EXTRACTED INFORMATION below:

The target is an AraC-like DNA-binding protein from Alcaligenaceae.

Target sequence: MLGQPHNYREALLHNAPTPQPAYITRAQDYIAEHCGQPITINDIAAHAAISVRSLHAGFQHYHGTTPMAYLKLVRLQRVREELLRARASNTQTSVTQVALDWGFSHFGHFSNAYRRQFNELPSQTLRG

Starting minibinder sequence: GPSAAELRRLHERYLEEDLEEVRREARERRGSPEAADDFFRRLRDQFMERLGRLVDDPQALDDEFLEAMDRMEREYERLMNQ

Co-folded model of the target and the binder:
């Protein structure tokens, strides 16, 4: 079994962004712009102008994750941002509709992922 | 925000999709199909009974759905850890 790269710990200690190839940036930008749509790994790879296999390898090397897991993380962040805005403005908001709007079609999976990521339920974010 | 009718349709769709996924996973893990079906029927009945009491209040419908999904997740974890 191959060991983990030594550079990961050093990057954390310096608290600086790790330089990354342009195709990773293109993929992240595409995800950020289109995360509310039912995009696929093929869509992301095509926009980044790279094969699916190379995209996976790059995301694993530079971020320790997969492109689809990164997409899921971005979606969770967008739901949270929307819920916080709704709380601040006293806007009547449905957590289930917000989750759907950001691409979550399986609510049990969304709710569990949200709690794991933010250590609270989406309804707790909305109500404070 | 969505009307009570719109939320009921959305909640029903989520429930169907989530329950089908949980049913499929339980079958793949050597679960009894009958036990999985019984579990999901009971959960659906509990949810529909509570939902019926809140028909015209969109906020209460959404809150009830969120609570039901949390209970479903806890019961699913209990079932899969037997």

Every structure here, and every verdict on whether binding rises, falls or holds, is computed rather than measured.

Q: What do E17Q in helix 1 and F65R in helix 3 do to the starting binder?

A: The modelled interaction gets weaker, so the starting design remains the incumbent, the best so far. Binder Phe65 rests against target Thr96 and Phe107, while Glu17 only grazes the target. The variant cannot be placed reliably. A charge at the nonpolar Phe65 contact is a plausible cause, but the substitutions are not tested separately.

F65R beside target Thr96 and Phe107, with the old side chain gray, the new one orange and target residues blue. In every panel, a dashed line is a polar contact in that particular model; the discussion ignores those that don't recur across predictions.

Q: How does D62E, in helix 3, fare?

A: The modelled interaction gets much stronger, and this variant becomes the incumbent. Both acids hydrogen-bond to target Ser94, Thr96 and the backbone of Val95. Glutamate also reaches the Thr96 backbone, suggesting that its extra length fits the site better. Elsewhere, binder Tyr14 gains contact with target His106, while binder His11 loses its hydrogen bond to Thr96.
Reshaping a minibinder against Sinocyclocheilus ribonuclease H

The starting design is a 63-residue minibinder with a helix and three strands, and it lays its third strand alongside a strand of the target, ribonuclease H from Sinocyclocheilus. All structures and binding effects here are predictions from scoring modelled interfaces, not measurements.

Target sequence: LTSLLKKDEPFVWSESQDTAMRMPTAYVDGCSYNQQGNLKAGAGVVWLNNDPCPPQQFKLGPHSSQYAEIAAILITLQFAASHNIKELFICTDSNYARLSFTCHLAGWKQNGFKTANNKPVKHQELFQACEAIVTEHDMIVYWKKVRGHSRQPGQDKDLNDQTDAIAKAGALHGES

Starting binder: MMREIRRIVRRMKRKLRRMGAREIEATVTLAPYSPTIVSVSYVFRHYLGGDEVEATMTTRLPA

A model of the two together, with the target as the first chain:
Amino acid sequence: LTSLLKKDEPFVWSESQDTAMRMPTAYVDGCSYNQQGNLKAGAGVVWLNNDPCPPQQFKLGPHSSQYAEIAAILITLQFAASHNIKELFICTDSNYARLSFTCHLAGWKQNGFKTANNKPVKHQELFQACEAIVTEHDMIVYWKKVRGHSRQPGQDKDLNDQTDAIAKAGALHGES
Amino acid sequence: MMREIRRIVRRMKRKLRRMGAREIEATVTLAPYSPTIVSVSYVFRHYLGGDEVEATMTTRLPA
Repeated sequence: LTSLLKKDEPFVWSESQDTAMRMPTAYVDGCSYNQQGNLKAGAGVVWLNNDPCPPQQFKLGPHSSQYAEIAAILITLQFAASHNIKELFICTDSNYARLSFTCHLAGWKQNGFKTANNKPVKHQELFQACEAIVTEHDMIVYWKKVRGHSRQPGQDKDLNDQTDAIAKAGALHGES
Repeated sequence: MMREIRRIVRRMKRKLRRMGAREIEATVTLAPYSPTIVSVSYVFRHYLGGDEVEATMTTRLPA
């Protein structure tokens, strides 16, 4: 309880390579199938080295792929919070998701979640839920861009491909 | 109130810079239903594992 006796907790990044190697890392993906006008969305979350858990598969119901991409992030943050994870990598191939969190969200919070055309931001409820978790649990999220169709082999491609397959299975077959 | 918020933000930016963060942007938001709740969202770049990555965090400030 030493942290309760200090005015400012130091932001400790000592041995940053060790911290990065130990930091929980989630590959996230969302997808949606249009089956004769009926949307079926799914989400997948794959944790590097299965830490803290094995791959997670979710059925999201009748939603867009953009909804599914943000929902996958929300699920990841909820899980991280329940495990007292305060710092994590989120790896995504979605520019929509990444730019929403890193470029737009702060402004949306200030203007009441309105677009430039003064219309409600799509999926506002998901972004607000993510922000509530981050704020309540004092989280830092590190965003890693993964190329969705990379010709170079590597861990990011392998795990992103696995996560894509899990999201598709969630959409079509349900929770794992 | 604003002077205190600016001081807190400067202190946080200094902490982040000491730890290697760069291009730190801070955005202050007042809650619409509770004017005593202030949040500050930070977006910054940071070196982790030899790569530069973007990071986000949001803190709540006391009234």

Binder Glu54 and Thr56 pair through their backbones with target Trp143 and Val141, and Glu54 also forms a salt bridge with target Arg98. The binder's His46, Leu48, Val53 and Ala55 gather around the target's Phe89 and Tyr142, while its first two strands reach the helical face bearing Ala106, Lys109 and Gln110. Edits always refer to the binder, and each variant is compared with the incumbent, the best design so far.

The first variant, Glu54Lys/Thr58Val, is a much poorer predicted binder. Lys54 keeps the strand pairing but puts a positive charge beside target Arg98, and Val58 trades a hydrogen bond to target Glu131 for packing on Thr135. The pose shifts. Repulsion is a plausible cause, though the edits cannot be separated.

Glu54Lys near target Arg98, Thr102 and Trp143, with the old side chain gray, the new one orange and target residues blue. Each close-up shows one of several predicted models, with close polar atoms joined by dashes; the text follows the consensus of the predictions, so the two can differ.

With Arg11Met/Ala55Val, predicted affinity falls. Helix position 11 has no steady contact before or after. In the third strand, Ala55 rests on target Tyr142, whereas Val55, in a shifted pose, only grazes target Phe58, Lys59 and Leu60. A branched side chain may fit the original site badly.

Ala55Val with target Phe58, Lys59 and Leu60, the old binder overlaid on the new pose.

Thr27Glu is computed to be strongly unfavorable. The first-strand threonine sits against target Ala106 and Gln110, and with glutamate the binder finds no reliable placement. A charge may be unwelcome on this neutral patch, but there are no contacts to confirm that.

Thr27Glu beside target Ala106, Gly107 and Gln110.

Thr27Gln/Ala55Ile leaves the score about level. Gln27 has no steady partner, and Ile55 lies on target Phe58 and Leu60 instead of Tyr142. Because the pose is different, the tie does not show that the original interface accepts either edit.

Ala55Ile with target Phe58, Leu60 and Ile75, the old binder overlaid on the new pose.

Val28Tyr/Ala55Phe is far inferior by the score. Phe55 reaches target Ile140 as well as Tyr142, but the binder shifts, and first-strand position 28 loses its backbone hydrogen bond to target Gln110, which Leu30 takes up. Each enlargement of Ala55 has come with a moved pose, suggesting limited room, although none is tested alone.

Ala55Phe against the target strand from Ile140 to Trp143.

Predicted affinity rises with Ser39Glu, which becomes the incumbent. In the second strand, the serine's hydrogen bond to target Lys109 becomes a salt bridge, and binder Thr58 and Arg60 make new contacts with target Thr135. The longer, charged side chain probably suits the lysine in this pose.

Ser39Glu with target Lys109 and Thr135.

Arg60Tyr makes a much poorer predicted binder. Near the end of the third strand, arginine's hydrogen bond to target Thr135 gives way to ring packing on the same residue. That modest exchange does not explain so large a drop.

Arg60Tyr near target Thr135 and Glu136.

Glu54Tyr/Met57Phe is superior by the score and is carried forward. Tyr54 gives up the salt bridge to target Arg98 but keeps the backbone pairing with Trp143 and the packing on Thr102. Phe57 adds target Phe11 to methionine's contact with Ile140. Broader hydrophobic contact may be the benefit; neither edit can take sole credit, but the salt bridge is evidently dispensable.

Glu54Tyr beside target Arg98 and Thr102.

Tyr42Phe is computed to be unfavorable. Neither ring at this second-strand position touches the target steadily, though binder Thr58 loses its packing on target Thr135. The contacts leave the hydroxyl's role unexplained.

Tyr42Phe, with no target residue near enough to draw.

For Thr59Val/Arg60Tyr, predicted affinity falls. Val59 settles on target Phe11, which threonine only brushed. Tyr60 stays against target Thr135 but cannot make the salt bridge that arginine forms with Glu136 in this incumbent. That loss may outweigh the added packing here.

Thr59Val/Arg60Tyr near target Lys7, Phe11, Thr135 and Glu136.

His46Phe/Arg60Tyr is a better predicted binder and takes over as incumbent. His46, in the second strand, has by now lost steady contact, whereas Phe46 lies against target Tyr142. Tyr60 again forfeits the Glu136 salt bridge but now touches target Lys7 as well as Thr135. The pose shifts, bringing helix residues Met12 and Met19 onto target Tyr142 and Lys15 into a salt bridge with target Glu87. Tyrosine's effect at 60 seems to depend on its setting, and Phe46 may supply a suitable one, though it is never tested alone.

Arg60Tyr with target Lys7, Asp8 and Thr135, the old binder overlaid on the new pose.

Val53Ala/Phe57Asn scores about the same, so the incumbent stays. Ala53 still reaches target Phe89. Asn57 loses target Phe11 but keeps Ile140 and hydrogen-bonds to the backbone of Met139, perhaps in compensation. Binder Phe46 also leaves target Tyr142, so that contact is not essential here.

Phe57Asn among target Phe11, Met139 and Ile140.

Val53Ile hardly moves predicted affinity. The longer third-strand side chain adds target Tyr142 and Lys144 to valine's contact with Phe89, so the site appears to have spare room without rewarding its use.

End of EXTRACTED INFORMATION.

As listed above, the lines from the line with "Q: How does D62E, in helix 3, fare?" to the line with "A model of the" are to be echoed exactly, with both ends included and nothing added.

• [TASK RESULT]
Q: How does D62E, in helix 3, fare?

A: The modelled interaction gets much stronger, and this variant becomes the incumbent. Both acids hydrogen-bond to target Ser94, Thr96 and the backbone of Val95. Glutamate also reaches the Thr96 backbone, suggesting that its extra length fits the site better. Elsewhere, binder Tyr14 gains contact with target His106, while binder His11 loses its hydrogen bond to Thr96.
Reshaping a minibinder against Sinocyclocheilus ribonuclease H

The starting design is a 63-residue minibinder with a helix and three strands, and it lays its third strand alongside a strand of the target, ribonuclease H from Sinocyclocheilus. All structures and binding effects here are predictions from scoring modelled interfaces, not measurements.

Target sequence: LTSLLKKDEPFVWSESQDTAMRMPTAYVDGCSYNQQGNLKAGAGVVWLNNDPCPPQQFKLGPHSSQYAEIAAILITLQFAASHNIKELFICTDSNYARLSFTCHLAGWKQNGFKTANNKPVKHQELFQACEAIVTEHDMIVYWKKVRGHSRQPGQDKDLNDQTDAIAKAGALHGES

Starting binder: MMREIRRIVRRMKRKLRRMGAREIEATVTLAPYSPTIVSVSYVFRHYLGGDEVEATMTTRLPA

A model of the two together, with the target as the first chain:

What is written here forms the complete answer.